◆ REQUIRED WORK: Under this line are the records; write out word for word the part that begins at the line containing "At the start, that" and ends at the line containing "VH R54N beside", and no more.

[Items from a dataset]
--------
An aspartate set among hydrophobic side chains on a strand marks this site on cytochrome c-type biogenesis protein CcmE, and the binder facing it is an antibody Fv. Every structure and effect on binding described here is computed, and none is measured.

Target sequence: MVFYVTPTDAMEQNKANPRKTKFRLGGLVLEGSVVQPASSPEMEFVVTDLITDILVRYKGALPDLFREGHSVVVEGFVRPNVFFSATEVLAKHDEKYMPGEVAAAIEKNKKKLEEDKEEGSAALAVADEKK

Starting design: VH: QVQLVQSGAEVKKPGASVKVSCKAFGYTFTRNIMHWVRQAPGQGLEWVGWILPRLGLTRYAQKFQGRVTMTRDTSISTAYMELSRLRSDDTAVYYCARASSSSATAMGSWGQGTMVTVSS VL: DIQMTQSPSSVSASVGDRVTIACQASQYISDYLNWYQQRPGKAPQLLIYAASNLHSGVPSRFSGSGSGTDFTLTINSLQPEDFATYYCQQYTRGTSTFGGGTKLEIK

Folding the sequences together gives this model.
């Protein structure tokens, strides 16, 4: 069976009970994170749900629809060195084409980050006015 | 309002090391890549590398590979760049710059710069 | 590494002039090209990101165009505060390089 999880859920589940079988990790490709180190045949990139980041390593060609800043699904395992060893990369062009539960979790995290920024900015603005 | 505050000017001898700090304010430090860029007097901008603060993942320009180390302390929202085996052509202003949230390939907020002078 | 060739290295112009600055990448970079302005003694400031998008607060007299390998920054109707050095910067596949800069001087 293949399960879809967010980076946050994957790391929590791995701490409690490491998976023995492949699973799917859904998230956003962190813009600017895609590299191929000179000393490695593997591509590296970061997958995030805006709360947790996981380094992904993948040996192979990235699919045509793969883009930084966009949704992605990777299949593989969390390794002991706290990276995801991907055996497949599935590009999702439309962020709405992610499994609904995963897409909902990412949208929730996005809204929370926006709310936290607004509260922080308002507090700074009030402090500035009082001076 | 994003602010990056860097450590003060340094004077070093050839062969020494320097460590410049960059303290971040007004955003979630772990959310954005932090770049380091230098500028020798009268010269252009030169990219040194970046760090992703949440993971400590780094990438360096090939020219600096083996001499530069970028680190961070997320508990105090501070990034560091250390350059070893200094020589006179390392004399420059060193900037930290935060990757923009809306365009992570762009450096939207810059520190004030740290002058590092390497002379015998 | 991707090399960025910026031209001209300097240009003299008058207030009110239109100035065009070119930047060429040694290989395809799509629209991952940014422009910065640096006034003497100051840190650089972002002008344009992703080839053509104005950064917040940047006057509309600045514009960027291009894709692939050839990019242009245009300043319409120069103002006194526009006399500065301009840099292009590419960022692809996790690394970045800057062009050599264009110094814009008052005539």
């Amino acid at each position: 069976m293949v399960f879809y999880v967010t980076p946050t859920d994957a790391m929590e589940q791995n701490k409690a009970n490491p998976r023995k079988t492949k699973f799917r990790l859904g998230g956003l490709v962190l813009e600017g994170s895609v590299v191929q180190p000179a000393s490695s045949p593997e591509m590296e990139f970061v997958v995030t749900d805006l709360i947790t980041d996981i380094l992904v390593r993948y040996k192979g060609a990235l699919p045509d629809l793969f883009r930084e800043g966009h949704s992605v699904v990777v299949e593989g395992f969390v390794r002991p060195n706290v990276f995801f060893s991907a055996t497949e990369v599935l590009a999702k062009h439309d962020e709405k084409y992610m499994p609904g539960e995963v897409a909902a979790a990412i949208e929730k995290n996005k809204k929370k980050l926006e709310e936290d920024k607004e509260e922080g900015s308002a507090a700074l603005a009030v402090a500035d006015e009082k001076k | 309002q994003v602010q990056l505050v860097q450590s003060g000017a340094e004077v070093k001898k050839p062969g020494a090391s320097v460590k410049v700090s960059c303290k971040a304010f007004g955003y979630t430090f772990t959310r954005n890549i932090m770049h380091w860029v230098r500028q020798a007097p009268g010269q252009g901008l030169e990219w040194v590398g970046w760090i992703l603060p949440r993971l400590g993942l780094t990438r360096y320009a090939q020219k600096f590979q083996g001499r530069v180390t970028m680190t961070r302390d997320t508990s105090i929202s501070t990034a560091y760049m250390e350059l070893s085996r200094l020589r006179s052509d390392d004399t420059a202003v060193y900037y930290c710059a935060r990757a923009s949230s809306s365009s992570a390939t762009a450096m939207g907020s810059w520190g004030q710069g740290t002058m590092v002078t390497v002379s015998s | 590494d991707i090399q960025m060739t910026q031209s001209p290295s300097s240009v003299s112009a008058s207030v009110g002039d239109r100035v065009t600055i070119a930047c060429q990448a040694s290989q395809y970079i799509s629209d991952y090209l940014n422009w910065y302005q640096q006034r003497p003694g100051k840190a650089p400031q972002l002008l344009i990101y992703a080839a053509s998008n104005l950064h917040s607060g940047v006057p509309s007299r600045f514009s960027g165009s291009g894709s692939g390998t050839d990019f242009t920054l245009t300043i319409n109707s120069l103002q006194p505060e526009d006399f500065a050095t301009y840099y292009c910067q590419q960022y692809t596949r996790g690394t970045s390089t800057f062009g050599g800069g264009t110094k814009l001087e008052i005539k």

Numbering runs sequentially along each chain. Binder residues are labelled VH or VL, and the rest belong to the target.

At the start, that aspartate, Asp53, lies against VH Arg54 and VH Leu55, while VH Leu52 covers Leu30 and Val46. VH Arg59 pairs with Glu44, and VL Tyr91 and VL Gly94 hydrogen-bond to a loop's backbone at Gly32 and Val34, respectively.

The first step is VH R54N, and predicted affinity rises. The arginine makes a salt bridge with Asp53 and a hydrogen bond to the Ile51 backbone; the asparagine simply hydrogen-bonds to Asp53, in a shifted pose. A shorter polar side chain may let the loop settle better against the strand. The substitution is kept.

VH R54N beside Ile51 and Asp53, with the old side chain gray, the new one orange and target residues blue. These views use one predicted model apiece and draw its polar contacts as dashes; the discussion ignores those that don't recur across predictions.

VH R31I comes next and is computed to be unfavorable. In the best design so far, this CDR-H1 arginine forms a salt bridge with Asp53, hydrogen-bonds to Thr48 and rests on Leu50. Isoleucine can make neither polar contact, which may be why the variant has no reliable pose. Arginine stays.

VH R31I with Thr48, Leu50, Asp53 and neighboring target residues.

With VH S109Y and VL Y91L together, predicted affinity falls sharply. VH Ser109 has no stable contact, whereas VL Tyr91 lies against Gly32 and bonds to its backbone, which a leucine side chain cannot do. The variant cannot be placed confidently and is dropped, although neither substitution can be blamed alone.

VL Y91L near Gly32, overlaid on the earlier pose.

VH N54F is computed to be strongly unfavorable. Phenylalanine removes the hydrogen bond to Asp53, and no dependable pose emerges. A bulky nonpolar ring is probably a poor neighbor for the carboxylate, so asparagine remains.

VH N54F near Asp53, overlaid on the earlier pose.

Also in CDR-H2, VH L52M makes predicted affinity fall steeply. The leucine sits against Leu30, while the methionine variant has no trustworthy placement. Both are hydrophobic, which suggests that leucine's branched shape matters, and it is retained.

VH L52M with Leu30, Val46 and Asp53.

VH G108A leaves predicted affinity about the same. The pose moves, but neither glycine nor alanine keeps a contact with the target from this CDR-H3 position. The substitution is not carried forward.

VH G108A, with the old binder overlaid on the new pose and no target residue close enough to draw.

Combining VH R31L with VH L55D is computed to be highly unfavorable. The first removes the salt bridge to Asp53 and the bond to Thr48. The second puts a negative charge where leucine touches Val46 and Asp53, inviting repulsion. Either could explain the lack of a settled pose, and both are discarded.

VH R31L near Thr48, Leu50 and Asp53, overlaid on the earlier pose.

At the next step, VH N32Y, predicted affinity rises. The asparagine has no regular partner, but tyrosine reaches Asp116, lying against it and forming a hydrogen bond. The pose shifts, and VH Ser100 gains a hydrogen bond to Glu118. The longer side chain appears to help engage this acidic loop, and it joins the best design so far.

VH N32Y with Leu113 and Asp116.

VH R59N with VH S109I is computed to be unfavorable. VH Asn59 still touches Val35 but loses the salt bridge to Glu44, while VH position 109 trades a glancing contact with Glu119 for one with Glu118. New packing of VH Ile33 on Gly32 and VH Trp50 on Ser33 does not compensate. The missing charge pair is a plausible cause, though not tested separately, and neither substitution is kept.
--------
◆ ANSWER TO THIS TASK:
At the start, that aspartate, Asp53, lies against VH Arg54 and VH Leu55, while VH Leu52 covers Leu30 and Val46. VH Arg59 pairs with Glu44, and VL Tyr91 and VL Gly94 hydrogen-bond to a loop's backbone at Gly32 and Val34, respectively.

The first step is VH R54N, and predicted affinity rises. The arginine makes a salt bridge with Asp53 and a hydrogen bond to the Ile51 backbone; the asparagine simply hydrogen-bonds to Asp53, in a shifted pose. A shorter polar side chain may let the loop settle better against the strand. The substitution is kept.

VH R54N beside Ile51 and Asp53, with the old side chain gray, the new one orange and target residues blue. These views use one predicted model apiece and draw its polar contacts as dashes; the discussion ignores those that don't recur across predictions.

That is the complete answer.